Işıkhan, çalışma hayatında; hakkaniyeti, çalışma barışını, güvenli ve sağlıklı ortamları sağlamak, vatandaşlarımıza çalıştıkları ve emekli oldukları dönemde müreffeh bir hayat sunmak amacıyla 2002 yılından bu yana devrim niteliğinde icraatlar yaptıklarına vurgu yaparak, “Sendikalaşmanın önündeki engelleri kaldırdık, örgütlenmeyi ve sendikalara üye olmayı kolaylaştırdık. 1 Mayıs’ı ‘Emek ve Dayanışma Günü’ olarak resmî tatil ilan ettik. Kadınlara ve gençlere çalışma hayatında öncü teşvikler ve destekler sağladık. Kamuda başörtüsü yasağını kaldırdık. Birçok ülkeye rol model olan bir Mesleki Yeterlilik Sistemi kurduk. Tehlikeli işlerde Mesleki Yeterlilik Belgesi zorunluluğu getirdik. SGK’yı tek çatı altına topladık, iflastan kurtararak sürdürülebilir olmasını sağladık. Genel Sağlık Sigortası’nı hayata geçirerek, tüm vatandaşlarımızı Sosyal Güvenlik Çatısı altında topladık. Geri ödeme kapsamındaki ilaç sayısını 3 katına çıkardık. Her alanda, anlatmaya saatlerin yetmeyeceği kadar çok icraat yaptık” diye konuştu.
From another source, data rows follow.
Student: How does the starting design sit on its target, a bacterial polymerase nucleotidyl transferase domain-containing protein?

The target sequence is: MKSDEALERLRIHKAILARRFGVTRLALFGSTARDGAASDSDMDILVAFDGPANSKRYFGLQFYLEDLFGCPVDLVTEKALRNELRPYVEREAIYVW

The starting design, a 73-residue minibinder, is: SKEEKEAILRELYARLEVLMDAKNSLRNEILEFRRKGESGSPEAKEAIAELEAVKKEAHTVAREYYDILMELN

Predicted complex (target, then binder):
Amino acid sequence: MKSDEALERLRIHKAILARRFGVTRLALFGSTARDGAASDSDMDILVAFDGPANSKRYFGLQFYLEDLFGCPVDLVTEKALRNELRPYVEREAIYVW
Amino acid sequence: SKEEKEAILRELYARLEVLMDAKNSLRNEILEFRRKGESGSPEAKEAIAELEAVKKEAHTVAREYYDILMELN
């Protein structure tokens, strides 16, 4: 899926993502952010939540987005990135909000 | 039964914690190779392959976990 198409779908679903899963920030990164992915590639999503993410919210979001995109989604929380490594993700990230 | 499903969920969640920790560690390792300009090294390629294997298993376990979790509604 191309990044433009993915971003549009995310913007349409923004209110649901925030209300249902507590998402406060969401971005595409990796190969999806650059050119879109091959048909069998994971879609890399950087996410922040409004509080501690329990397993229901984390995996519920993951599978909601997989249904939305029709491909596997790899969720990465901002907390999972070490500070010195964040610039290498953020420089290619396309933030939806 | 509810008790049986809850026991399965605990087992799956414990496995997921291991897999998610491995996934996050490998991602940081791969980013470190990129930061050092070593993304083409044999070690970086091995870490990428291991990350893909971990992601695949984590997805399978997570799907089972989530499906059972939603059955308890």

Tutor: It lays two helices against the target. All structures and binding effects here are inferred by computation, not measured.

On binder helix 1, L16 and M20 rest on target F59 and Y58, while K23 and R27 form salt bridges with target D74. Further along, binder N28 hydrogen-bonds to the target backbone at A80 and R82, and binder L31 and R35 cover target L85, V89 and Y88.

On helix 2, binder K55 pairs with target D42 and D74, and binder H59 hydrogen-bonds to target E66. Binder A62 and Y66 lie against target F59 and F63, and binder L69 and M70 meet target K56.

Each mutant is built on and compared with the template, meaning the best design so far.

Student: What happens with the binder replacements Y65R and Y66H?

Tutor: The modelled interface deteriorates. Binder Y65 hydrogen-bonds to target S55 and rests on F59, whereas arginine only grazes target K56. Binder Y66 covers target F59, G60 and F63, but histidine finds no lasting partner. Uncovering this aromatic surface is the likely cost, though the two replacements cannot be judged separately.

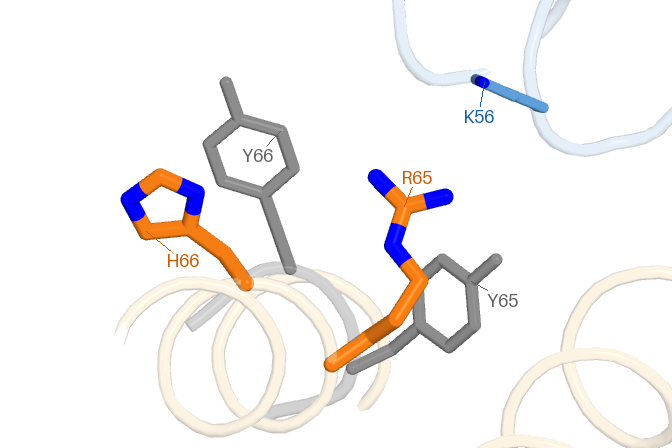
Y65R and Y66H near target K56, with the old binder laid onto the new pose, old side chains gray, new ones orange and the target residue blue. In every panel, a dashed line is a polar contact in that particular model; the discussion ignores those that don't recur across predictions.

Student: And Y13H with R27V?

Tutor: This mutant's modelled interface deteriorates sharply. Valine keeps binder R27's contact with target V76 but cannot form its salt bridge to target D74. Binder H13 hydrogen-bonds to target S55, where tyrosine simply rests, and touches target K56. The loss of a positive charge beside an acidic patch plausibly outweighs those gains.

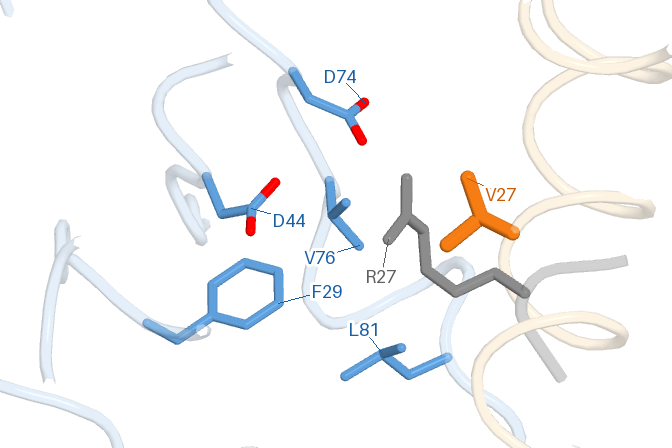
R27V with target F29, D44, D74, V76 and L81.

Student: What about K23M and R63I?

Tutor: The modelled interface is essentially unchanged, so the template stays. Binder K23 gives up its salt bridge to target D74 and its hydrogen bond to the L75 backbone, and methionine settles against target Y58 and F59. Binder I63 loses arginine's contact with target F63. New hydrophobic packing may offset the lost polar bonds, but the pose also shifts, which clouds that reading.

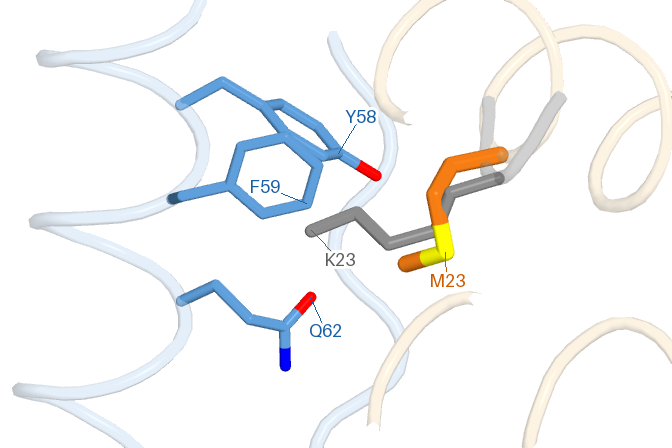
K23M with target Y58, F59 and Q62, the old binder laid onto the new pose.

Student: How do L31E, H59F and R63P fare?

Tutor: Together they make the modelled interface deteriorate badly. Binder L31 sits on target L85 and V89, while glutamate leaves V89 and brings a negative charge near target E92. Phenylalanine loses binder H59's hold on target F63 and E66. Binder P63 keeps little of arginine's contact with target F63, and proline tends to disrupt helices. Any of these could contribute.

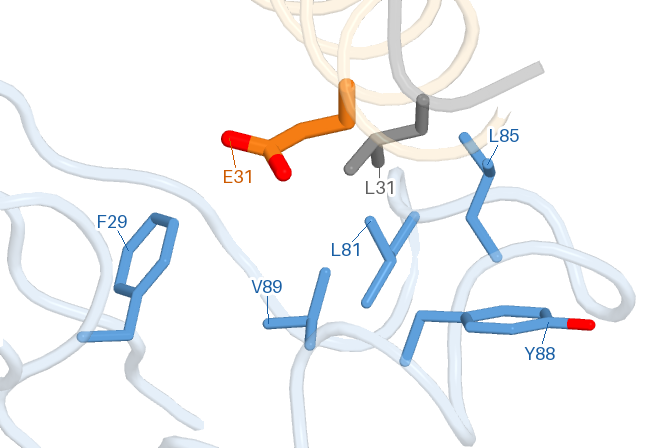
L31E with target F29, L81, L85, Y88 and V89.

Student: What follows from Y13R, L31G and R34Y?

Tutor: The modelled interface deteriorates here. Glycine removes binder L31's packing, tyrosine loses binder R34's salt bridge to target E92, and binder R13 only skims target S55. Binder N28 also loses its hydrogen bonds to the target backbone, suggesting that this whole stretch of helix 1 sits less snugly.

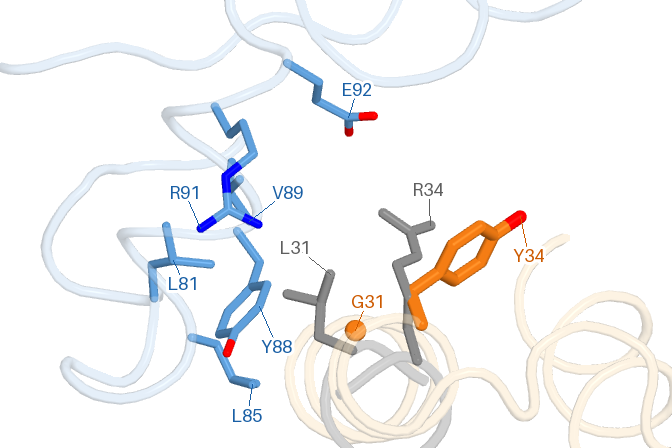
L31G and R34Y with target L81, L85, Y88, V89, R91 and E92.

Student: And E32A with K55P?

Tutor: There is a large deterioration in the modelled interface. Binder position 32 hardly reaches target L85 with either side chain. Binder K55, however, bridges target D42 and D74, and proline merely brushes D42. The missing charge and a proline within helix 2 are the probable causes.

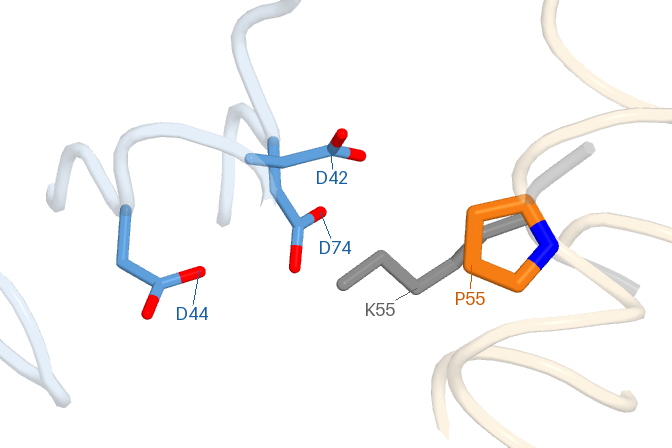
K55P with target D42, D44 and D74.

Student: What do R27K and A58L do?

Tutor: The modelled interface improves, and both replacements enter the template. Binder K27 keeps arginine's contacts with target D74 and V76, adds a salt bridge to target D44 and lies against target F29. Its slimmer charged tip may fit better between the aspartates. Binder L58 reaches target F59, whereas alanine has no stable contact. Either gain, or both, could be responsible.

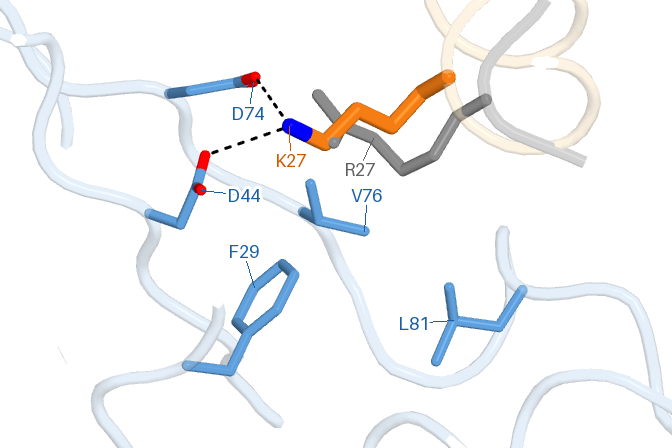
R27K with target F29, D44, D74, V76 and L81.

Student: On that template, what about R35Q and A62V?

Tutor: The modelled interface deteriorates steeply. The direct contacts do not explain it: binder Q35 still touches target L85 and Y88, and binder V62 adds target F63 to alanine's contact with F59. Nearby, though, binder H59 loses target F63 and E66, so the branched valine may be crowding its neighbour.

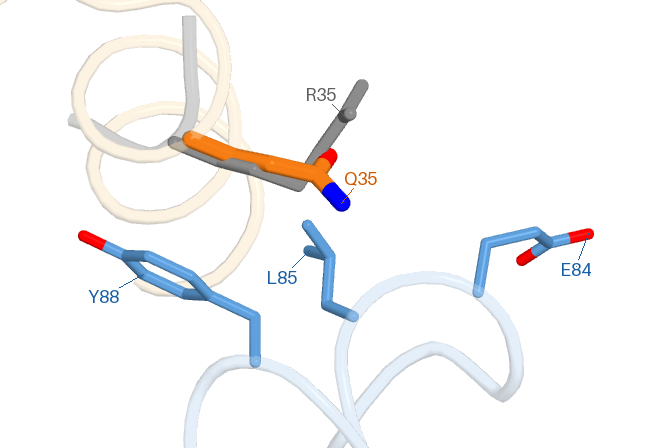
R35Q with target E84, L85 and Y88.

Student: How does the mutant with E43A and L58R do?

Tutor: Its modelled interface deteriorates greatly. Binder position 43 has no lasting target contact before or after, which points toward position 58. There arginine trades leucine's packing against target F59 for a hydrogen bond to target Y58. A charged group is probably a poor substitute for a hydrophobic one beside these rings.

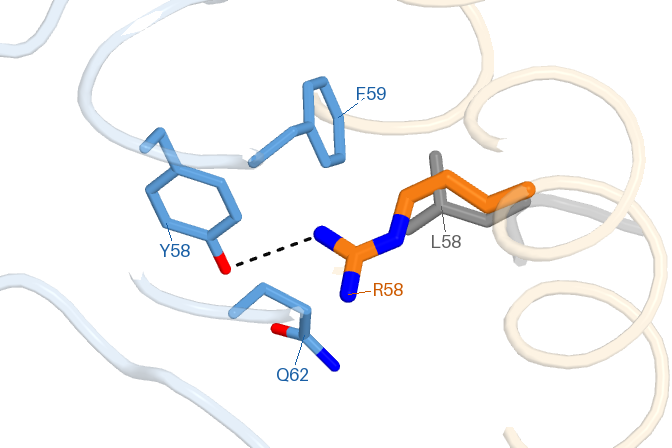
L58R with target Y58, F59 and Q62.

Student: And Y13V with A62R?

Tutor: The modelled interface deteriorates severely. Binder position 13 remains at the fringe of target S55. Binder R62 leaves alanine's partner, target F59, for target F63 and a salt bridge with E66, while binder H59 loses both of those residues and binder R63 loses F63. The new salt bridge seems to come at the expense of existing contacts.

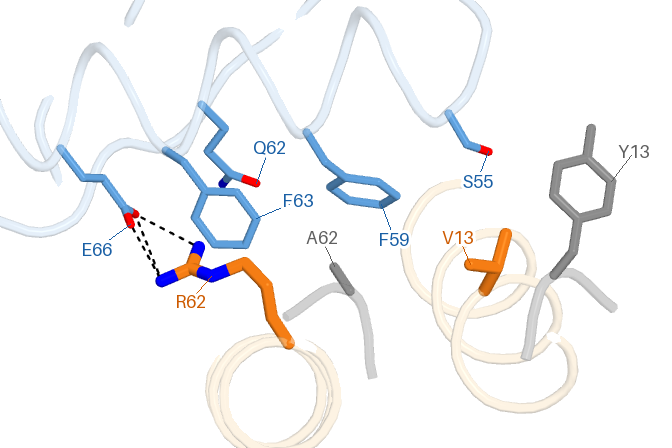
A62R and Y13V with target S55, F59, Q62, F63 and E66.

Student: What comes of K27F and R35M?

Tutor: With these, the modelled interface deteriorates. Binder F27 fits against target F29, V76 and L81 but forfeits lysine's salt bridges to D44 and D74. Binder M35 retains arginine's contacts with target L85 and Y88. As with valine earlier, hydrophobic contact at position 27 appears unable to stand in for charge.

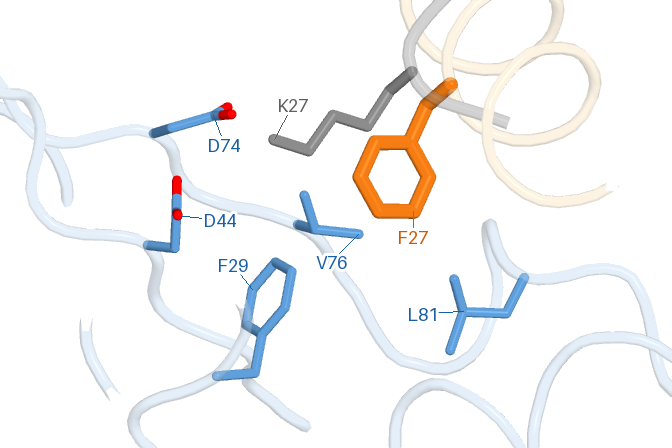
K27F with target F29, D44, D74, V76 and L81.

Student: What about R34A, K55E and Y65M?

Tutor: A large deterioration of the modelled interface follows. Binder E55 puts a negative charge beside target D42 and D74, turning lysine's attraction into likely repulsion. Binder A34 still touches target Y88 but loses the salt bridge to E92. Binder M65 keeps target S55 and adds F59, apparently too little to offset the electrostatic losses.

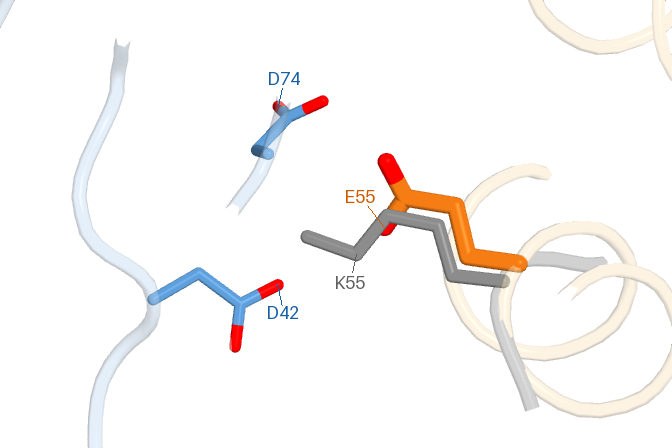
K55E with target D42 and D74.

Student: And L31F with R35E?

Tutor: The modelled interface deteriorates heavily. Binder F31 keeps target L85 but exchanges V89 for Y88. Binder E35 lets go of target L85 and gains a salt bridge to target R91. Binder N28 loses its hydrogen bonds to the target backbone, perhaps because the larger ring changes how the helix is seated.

“İstihdam artışı bekliyoruz”

Daha çok yatırım yaparak, üreterek, ihraç ederek, büyüyerek istihdamı artırmaya devam edeceklerinin altını çizen Bakan Işıkhan, “Biz sadece iş değil insanımızın hayat standardını geliştirmek için gece gündüz çalışıyoruz.  Ekonomideki bu genel toparlanma ve yeniden büyüme sürecinin etkisiyle önümüzdeki yıl çok daha sevindirici bir istihdam artışı bekliyoruz. İnşallah bu yüzyılda her alanda güçlü bir Türkiye’den söz edeceğiz. Özetle; yaptıklarımız; yapacaklarımızın teminatı niteliğindedir. Türkiye Yüzyılı’nda kendi medeniyetimizden ve değerlerimizden hareketle yeni reformlar tasarlayacak ve inşallah da bunları hayata geçireceğiz. Cumhurbaşkanımız, Sayın Recep Tayyip Erdoğan’ın liderliğinde, insan merkezli politikalarımızla, adalet ve kapsayıcılığı ön planda tutarak, sosyal güvenliğin herkesi kucakladığı bir Türkiye Yüzyılına adım atmış olacağız” değerlendirmesinde bulundu.